Иван Васильевич спокойно почивал, поднялся без обычных болей и дурноты, чему причиной были, во-первых, вчерашнее камлание, а во-вторых — двухдневный отказ от Робертовых и Ричардовых лекарств. Так объяснял и он, и вечный поддакиватель Бельский. Бес их знает, снова замаялся Нагой, может, аптекари и впрямь подтравливают... Шаманы превзошли себя, после ухода государя на покой камлали до рассвета, взбодрённые и помрачённые грибами, от коих христианскую утробу вывернуло бы, как рукавичку. И в дальних сторожевых покоях слышалось их пенье, если так можно назвать убогие подвывы и вскрикивания, напоминающие первые, остерегающие вопли пытаемых: больно же! Возненавидевший и чертовщину и медицину, Нагой установил повсюду собственных слухачей, наказав ещё и вынюхивать в прямом смысле: от кобников и из аптеки доктора Роберта неслись такие запахи, что во времена Мал юты их одних хватило бы для возбуждения дела о злоумышлении на государя. Сам Афанасий Фёдорович подолгу простаивал под дверями шаманов. Его поразил один повторявшийся выкрик, сходный с призывным вороньим граем, звучавший запредельной страстью и надеждой на что-то несказанное, счастливое. Даже бестрепетный и сухоумный Афанасий Фёдорович поддавался его очарованию, душа смутно порывалась в некое путешествие, но скоро остывала в какой-то похмельной досаде. Толмач, раздувавшийся от исключительности своих знаний, уже едва цедивший драгоценные слова, разъяснил, что за дверями не кобник вскрикивает, а тундровый дух его устами зовёт за собой... Кого? Не государя ли? Толмач, не отвечая, поплёлся на зов Богдана Бельского, явившегося к шаманкам. Благо хоть поклонился, крапивное семя.

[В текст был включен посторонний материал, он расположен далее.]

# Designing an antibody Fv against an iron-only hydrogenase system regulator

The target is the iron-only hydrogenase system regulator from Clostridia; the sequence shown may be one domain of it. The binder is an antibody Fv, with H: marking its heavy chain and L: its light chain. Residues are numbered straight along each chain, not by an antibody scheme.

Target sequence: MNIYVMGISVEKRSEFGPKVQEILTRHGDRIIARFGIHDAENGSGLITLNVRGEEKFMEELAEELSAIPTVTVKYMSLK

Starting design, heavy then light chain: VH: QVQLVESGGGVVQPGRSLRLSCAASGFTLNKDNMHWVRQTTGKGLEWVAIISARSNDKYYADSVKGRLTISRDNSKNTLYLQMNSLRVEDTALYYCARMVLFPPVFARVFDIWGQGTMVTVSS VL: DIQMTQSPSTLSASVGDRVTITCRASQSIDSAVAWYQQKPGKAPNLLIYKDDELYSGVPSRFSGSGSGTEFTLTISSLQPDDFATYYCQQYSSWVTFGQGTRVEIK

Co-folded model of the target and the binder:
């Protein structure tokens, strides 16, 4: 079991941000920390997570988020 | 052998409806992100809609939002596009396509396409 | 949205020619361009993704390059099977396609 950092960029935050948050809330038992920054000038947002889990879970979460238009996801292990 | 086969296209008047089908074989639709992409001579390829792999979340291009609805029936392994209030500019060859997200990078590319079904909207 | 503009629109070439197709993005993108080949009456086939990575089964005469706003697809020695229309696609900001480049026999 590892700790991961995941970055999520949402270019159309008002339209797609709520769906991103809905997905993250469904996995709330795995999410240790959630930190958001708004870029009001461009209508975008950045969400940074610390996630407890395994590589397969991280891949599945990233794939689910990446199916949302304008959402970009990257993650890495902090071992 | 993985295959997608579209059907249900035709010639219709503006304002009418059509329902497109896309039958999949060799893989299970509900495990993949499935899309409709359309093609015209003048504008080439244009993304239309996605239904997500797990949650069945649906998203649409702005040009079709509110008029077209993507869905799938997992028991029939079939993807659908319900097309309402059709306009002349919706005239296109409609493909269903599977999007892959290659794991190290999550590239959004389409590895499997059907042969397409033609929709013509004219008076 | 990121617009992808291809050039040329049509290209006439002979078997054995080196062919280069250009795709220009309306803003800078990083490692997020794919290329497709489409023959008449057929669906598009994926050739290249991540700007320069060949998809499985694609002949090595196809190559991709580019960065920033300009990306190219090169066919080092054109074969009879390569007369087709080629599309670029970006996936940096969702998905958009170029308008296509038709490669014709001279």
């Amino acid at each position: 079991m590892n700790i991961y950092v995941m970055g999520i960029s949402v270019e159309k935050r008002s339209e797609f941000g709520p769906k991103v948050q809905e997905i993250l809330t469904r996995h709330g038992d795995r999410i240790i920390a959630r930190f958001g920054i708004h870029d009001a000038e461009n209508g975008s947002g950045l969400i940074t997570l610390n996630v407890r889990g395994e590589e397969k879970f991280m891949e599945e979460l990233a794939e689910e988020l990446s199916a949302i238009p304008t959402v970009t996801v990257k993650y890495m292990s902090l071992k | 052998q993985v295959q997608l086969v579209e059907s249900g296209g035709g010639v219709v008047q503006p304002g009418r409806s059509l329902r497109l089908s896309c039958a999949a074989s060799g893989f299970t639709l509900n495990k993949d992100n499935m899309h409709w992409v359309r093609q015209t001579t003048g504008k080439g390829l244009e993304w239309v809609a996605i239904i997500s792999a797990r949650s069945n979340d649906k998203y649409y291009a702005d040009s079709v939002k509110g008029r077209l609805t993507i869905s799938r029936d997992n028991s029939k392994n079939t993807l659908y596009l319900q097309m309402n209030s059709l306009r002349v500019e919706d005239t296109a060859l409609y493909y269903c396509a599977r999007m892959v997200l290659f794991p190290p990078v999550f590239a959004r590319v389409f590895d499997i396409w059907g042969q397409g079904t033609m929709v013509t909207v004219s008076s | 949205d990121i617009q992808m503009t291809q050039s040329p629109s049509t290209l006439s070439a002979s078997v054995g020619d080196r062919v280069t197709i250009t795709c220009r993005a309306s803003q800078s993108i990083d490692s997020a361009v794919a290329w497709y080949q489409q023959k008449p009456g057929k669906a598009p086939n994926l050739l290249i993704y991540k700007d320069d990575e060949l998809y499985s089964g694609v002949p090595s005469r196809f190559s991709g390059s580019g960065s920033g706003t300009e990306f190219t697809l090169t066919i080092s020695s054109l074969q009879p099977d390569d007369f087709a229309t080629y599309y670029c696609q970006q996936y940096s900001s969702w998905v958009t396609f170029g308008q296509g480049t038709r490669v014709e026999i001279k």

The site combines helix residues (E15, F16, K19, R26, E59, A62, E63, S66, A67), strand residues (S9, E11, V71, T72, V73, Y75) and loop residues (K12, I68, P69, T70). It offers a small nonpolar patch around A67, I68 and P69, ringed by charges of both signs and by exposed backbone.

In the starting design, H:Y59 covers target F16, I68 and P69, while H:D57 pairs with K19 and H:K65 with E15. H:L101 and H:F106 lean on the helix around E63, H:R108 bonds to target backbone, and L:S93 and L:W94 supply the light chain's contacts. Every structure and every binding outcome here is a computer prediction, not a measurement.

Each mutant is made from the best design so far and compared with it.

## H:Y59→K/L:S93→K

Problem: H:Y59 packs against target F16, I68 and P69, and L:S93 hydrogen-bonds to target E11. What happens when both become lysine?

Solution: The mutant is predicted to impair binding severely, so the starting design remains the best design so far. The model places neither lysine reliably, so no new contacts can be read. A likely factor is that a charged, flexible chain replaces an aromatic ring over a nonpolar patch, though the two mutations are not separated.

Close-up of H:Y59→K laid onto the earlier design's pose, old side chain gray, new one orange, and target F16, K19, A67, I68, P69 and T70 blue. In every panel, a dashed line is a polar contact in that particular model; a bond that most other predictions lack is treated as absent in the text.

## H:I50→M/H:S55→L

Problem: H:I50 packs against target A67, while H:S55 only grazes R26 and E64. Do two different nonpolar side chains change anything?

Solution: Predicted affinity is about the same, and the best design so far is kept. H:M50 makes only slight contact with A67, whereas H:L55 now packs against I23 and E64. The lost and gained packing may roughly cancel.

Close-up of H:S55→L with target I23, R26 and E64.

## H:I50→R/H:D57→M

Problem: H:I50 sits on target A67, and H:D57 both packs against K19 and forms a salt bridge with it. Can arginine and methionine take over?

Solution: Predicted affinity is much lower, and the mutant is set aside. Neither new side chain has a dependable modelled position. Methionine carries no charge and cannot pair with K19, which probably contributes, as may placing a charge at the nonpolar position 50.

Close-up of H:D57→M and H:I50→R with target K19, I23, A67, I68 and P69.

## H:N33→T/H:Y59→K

Бельский в тот день терзал прорицательниц каждый час. Соглядатай Нагого слышал неразборчивый лай. Только одна его угроза стала известна благодаря Горсею, видимо, подкупившему толмача, и то урезанная, может быть, в самом главном.
— Царь зароет вас живьём в землю, — пообещал Богдан Яковлевич, — за ложные предсказания! День наступил, а государь крепок и невредим!

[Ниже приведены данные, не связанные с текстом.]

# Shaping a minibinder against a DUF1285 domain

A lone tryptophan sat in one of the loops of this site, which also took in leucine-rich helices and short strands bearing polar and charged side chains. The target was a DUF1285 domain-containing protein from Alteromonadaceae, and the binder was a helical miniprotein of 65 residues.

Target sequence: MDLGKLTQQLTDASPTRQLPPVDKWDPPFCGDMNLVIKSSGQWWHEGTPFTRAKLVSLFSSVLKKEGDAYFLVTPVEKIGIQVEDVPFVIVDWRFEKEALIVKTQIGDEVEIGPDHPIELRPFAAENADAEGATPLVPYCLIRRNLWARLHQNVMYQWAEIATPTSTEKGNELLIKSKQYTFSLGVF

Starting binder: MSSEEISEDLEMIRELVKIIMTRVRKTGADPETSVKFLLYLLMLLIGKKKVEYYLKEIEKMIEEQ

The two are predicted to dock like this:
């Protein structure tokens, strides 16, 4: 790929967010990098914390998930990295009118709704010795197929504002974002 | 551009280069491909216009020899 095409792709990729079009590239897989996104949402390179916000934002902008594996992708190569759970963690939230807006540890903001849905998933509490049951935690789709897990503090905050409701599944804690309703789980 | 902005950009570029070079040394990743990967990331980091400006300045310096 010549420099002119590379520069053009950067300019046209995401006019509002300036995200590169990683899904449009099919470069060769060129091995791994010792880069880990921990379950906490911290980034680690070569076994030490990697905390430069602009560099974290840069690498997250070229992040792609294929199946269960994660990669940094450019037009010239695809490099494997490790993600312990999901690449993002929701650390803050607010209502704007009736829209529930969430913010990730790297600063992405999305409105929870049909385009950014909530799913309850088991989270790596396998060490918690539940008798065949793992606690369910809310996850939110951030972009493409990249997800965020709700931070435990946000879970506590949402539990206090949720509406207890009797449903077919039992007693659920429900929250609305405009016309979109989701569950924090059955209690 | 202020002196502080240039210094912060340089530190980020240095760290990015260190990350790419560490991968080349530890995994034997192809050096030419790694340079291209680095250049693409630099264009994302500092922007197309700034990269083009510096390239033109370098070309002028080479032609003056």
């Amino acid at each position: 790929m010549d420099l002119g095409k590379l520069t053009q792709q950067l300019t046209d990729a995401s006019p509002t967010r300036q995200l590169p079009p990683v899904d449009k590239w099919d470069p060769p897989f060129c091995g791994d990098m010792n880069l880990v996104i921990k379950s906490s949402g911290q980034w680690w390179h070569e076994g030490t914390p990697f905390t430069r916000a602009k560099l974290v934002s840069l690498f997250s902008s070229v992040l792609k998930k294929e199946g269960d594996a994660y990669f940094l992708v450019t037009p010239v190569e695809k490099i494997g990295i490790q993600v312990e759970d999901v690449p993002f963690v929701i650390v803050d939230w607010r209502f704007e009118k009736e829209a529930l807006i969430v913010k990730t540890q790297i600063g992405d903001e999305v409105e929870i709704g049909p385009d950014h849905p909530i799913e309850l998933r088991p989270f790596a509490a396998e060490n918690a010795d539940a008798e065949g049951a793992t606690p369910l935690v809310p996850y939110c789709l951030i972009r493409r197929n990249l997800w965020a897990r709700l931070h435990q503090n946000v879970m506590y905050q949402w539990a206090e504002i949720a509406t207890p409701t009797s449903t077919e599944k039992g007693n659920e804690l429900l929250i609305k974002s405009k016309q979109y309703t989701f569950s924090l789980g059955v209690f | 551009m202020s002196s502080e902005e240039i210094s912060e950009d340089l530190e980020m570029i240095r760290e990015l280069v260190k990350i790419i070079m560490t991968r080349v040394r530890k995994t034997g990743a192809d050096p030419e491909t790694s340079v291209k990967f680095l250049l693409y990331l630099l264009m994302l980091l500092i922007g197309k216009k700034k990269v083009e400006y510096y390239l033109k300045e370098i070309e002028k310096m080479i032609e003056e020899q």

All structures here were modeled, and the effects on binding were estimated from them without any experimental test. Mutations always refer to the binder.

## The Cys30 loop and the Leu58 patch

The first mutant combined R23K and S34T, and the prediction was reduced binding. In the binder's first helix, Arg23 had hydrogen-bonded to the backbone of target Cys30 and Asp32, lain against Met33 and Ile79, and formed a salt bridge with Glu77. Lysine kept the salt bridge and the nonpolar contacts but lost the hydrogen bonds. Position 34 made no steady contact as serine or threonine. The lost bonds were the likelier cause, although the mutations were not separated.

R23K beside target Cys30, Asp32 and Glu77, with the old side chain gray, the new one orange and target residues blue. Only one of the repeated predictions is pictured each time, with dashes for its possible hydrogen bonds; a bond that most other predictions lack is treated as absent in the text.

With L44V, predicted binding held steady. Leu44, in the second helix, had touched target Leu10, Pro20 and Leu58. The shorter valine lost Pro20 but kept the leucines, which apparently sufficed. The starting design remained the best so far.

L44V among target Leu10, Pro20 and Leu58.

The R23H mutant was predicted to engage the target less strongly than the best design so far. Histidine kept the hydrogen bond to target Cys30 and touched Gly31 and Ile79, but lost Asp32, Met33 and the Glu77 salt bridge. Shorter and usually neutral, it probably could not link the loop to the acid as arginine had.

— Не гневайся, барин, — бестрепетно отвечали тундровые ведьмы. — День завершается закатом!
Так ли уж осердился государь, оставшись жив вопреки предсказанию? На его месте Афанасий Фёдорович дал бы им денег и выбил из Кремля. Сердился Бельский. Он не был умным человеком, но был силён той нутряной хитростью, которая сама не ведает, как побеждает умного. И чародейство отвечало его звериной интуиции, он верил в сны, гадания, тем паче — звёздные. Кто ведает, рассудок видит дальше или это глубинное чутьё, только Богдан Яковлевич орал на ведьм, как на холопок, не исполнивших урочное. Ещё меньше у государя побуждений угрожать шаманкам — коли-де не умру, закопаю! Он, верно, с утра пришипился радостно, как мышь, избегнув когтей, и одного желает — тихо дожить до вечера, не дразня бесов.